*TASK BRIEF*.
Go through the listing below and list every line with "loop".

*MATERIAL SHOWN*.
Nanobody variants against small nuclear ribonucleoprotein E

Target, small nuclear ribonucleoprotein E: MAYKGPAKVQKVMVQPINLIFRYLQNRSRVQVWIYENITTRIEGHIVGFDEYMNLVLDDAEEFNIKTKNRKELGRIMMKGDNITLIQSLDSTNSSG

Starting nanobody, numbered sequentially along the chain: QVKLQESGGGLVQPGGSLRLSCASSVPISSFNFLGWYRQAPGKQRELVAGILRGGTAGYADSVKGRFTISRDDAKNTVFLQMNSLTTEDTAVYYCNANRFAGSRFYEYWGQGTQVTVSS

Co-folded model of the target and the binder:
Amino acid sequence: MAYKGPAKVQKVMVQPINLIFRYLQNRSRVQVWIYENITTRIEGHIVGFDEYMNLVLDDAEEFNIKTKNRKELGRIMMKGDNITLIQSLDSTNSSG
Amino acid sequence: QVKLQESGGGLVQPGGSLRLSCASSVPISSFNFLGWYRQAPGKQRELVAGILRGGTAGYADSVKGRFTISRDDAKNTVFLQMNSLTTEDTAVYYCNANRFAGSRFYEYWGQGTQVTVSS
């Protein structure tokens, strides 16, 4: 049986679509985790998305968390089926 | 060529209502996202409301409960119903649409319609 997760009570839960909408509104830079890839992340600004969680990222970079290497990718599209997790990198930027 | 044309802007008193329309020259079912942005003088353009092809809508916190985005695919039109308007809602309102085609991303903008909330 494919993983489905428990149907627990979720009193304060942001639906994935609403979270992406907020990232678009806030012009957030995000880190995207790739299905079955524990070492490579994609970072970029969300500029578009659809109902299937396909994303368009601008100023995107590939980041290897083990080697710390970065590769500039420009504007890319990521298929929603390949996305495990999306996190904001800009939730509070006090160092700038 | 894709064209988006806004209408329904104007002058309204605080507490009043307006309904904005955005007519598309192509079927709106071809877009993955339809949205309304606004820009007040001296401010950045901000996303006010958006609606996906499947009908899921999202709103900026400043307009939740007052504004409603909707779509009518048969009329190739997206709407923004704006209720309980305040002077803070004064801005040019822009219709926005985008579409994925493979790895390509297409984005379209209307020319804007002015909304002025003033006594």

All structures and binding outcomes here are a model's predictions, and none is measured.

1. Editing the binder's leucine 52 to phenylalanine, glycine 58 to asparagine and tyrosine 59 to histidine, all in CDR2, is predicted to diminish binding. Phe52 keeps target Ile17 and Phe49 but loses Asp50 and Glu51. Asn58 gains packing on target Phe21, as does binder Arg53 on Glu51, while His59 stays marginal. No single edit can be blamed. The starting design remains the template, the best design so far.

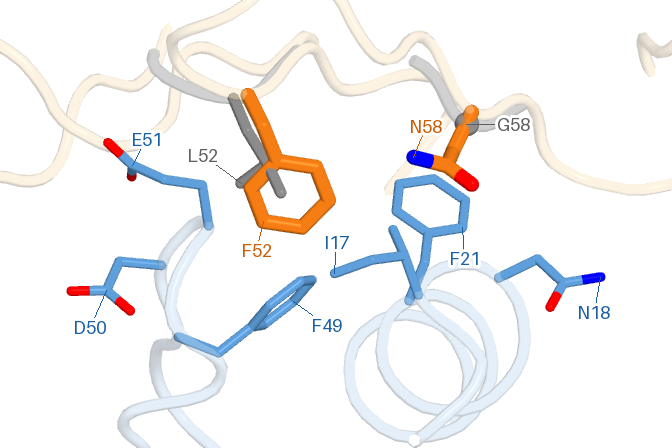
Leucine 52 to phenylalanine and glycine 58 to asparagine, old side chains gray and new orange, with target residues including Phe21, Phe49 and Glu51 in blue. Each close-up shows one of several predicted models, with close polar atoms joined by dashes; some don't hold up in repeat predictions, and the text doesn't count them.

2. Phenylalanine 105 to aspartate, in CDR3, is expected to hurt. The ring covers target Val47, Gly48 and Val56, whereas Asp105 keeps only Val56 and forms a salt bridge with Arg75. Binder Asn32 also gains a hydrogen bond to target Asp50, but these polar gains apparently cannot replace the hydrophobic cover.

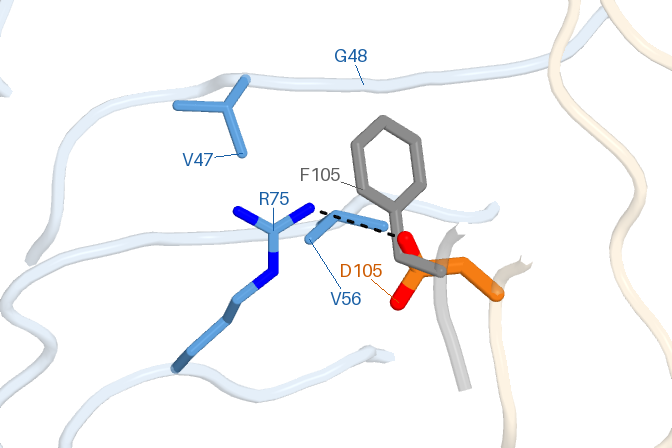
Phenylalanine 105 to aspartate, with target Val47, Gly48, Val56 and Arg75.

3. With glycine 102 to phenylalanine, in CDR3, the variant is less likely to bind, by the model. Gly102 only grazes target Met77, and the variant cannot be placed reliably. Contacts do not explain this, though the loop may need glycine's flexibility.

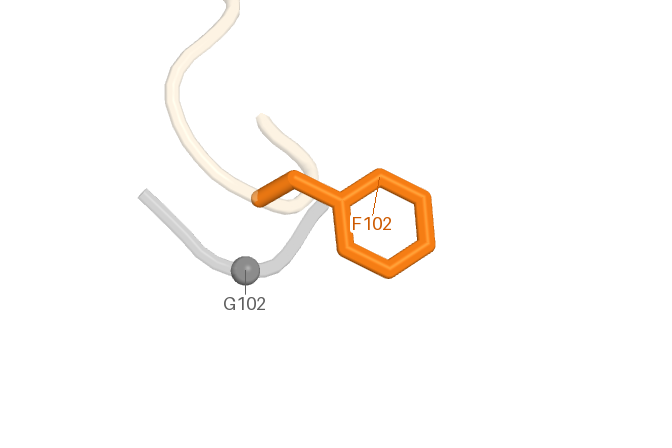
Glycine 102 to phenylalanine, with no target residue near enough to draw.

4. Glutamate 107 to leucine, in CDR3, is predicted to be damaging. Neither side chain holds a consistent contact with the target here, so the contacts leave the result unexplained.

==

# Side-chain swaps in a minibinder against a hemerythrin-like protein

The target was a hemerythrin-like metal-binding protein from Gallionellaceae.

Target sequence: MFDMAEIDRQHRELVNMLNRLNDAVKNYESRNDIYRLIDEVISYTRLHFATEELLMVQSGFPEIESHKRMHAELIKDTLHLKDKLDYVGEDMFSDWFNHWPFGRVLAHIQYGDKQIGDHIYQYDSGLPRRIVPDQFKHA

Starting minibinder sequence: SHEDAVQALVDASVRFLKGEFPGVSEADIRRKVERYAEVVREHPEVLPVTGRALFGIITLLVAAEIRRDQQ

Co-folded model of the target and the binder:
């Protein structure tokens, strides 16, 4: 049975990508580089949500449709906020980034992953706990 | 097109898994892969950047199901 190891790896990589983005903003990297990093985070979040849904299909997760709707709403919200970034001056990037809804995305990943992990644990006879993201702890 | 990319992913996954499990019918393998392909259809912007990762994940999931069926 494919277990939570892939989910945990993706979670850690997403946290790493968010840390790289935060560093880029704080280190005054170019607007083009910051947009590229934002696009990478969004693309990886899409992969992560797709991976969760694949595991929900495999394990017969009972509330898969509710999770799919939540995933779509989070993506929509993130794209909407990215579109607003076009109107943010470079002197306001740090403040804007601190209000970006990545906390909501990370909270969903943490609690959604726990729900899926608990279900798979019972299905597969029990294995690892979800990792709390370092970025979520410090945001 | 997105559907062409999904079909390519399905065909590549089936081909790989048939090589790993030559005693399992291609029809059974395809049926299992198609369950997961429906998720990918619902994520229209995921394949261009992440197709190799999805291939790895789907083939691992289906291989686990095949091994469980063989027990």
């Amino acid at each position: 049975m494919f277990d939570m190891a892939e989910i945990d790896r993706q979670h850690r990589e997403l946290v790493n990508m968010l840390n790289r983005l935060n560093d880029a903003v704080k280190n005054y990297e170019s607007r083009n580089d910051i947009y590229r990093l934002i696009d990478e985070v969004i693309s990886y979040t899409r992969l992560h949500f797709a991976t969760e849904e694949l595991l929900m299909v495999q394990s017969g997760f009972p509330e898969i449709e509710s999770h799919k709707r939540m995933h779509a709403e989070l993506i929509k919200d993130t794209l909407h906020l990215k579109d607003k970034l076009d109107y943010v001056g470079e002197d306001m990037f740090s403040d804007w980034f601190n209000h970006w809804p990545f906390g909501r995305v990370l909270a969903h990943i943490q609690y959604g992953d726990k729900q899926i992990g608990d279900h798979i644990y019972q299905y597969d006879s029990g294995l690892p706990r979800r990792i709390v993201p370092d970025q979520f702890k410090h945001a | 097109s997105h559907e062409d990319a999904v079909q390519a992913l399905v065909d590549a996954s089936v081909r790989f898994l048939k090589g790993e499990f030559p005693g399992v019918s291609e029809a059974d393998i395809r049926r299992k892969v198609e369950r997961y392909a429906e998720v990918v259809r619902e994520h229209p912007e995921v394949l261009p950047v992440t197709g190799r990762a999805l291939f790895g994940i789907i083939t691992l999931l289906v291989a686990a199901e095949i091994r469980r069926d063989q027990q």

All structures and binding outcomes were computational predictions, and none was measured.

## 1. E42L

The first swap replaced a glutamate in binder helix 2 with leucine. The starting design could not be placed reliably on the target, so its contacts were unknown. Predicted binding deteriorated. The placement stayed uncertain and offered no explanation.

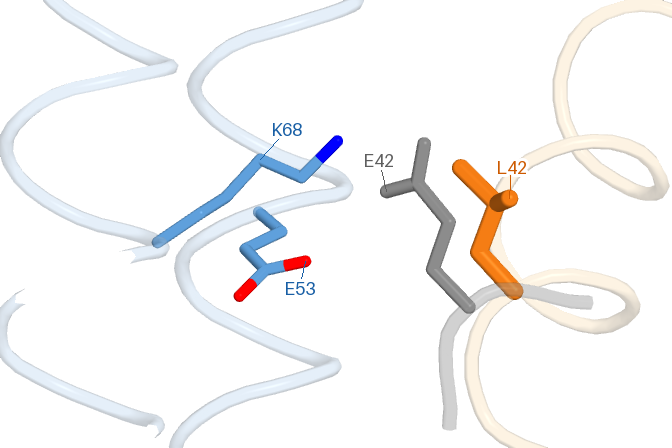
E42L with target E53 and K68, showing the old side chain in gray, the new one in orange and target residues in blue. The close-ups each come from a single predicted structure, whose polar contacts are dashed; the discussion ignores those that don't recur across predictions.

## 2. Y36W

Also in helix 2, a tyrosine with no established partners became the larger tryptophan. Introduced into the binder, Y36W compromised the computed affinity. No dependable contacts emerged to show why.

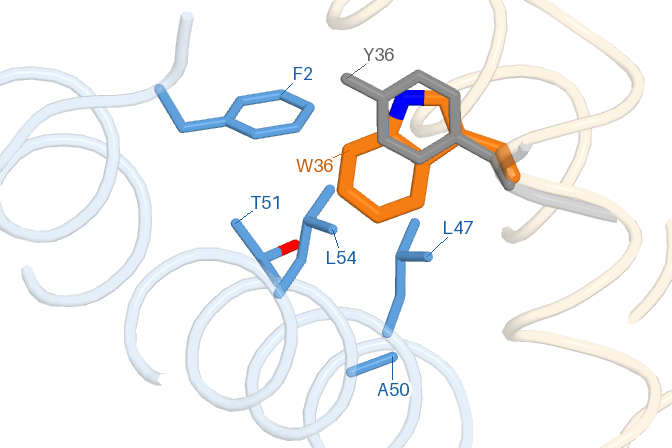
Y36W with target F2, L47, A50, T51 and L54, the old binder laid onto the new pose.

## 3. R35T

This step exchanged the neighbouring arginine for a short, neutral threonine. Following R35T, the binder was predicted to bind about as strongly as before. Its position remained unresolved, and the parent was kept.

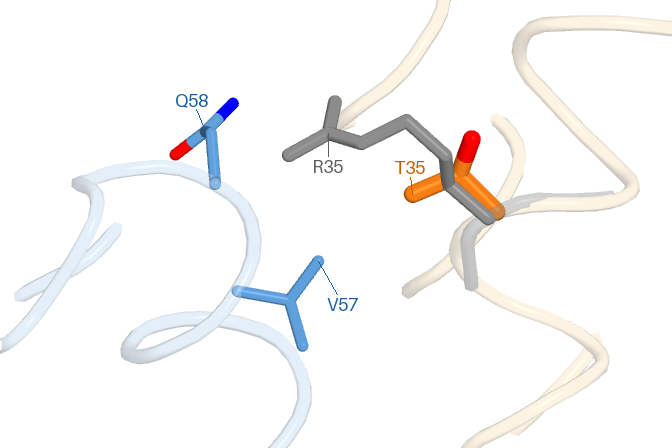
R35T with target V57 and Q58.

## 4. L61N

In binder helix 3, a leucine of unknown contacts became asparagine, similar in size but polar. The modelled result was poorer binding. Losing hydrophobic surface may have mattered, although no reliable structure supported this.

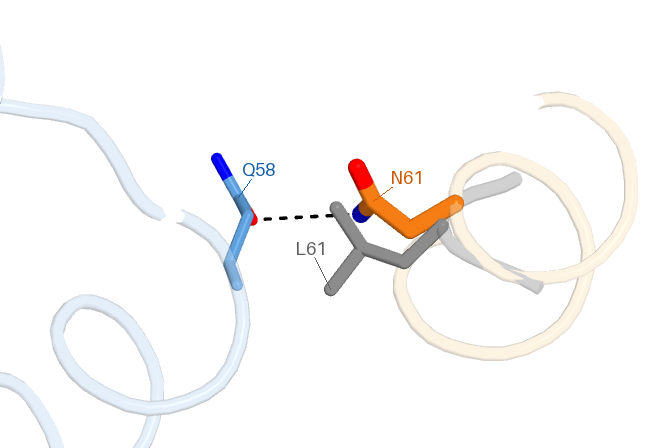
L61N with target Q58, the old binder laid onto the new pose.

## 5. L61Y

---

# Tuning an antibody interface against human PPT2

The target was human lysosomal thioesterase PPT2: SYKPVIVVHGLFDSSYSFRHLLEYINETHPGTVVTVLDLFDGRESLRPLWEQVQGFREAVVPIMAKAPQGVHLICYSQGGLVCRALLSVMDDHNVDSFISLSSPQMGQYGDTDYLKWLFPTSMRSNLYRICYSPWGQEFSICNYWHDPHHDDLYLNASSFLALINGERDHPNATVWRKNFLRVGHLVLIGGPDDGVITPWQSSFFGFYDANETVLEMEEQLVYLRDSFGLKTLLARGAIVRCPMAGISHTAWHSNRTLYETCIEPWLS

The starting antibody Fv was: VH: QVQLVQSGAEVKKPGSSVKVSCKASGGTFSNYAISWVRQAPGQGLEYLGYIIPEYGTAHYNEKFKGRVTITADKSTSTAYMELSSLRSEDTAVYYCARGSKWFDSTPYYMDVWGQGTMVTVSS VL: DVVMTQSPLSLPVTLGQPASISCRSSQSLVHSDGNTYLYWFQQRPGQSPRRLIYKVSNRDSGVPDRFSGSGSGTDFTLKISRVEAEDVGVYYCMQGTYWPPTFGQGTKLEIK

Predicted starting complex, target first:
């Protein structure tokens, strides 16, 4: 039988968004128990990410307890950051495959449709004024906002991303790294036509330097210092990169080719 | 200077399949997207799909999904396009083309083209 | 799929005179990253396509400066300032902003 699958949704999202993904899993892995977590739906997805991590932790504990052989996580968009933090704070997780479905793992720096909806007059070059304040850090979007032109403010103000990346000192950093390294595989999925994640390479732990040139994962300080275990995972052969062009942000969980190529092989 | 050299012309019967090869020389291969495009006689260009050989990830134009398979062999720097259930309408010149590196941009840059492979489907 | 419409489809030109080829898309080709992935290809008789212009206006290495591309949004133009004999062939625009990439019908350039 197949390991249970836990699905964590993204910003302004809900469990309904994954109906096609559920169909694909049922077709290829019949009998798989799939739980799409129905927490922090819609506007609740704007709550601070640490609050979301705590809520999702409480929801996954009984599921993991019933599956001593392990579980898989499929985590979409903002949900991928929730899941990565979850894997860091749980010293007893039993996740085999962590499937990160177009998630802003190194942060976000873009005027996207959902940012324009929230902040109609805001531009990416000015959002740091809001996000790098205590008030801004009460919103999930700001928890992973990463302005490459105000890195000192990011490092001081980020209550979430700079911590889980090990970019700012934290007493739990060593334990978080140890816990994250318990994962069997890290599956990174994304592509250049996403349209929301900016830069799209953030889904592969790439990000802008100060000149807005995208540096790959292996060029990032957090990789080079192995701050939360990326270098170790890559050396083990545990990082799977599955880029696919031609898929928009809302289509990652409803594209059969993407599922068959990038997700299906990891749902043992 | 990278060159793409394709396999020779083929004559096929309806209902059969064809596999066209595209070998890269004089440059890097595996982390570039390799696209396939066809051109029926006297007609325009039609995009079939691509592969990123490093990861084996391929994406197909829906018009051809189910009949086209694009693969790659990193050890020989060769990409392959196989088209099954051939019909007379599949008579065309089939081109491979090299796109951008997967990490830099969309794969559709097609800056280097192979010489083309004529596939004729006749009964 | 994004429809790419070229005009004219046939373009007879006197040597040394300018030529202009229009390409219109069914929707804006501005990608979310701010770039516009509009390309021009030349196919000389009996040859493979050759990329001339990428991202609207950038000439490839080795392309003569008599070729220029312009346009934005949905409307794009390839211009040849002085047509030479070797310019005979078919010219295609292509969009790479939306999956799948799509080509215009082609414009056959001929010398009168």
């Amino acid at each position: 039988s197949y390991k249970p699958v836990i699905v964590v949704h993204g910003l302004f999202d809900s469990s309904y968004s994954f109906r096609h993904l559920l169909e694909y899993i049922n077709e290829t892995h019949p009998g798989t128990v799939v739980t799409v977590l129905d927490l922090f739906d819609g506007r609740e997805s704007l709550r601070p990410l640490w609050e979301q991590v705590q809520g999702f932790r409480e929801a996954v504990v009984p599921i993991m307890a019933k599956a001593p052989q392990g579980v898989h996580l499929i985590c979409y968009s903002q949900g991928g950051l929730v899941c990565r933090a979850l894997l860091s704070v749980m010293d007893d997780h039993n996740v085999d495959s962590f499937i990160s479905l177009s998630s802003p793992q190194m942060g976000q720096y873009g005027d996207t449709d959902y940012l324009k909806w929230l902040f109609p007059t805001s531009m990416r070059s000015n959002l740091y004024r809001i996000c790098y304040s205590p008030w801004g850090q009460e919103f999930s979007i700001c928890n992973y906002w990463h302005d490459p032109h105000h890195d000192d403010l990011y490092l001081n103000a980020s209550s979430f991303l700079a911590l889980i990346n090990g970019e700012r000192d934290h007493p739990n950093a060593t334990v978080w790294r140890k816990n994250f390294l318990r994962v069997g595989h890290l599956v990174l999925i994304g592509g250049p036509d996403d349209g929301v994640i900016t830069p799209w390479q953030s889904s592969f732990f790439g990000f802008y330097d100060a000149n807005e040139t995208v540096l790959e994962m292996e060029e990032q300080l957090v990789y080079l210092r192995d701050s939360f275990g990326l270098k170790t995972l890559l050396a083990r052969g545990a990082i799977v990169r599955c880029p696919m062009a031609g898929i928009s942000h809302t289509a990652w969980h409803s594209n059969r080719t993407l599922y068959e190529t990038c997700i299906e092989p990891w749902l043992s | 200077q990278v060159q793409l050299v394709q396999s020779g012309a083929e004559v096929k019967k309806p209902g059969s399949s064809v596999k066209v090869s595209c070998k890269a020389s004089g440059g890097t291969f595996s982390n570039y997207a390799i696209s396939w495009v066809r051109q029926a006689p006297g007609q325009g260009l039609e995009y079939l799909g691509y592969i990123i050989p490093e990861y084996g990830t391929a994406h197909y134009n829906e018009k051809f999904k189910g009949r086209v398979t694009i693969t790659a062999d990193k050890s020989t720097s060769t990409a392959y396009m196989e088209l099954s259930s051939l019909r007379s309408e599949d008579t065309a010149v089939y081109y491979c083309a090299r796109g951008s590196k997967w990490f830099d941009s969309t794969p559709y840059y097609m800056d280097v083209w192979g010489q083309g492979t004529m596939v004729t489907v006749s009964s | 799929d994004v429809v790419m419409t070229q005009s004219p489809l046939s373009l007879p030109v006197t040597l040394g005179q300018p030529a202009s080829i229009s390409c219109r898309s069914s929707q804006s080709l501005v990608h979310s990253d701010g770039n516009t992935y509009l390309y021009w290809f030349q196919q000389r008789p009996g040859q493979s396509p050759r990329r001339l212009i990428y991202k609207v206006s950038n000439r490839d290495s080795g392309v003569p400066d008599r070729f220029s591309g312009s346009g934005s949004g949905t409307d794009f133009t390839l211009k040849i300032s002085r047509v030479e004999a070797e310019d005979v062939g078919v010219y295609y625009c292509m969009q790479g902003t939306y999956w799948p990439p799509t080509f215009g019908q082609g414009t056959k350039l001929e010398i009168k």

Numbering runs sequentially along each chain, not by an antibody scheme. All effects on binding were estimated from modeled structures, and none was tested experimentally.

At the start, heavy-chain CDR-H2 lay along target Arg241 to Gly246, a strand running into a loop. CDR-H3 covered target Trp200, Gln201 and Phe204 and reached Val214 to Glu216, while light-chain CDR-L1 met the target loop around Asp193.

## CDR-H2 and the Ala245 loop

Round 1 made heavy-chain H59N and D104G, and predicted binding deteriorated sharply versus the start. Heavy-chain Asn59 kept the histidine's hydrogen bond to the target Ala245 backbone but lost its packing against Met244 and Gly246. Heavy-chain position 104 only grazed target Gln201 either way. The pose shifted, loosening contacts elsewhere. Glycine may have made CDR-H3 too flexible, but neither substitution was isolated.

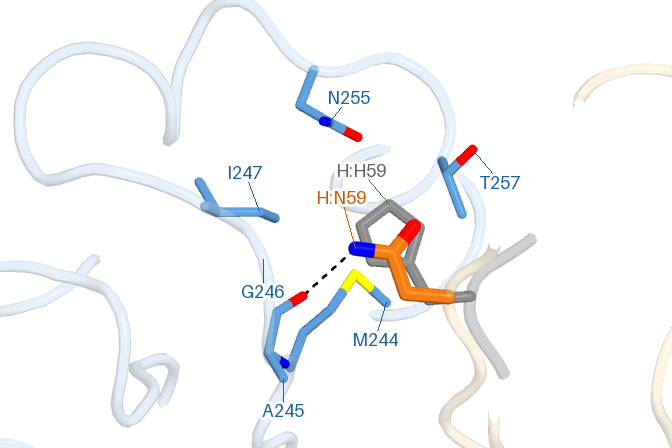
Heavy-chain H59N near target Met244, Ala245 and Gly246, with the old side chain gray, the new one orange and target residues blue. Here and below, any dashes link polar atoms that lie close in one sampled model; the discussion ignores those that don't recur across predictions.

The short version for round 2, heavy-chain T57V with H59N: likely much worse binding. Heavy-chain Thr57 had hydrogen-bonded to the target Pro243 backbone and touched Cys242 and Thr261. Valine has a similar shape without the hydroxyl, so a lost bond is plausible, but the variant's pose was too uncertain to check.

*ANSWER TO THE EXERCISE*.
3. With glycine 102 to phenylalanine, in CDR3, the variant is less likely to bind, by the model. Gly102 only grazes target Met77, and the variant cannot be placed reliably. Contacts do not explain this, though the loop may need glycine's flexibility.
At the start, heavy-chain CDR-H2 lay along target Arg241 to Gly246, a strand running into a loop. CDR-H3 covered target Trp200, Gln201 and Phe204 and reached Val214 to Glu216, while light-chain CDR-L1 met the target loop around Asp193.
## CDR-H2 and the Ala245 loop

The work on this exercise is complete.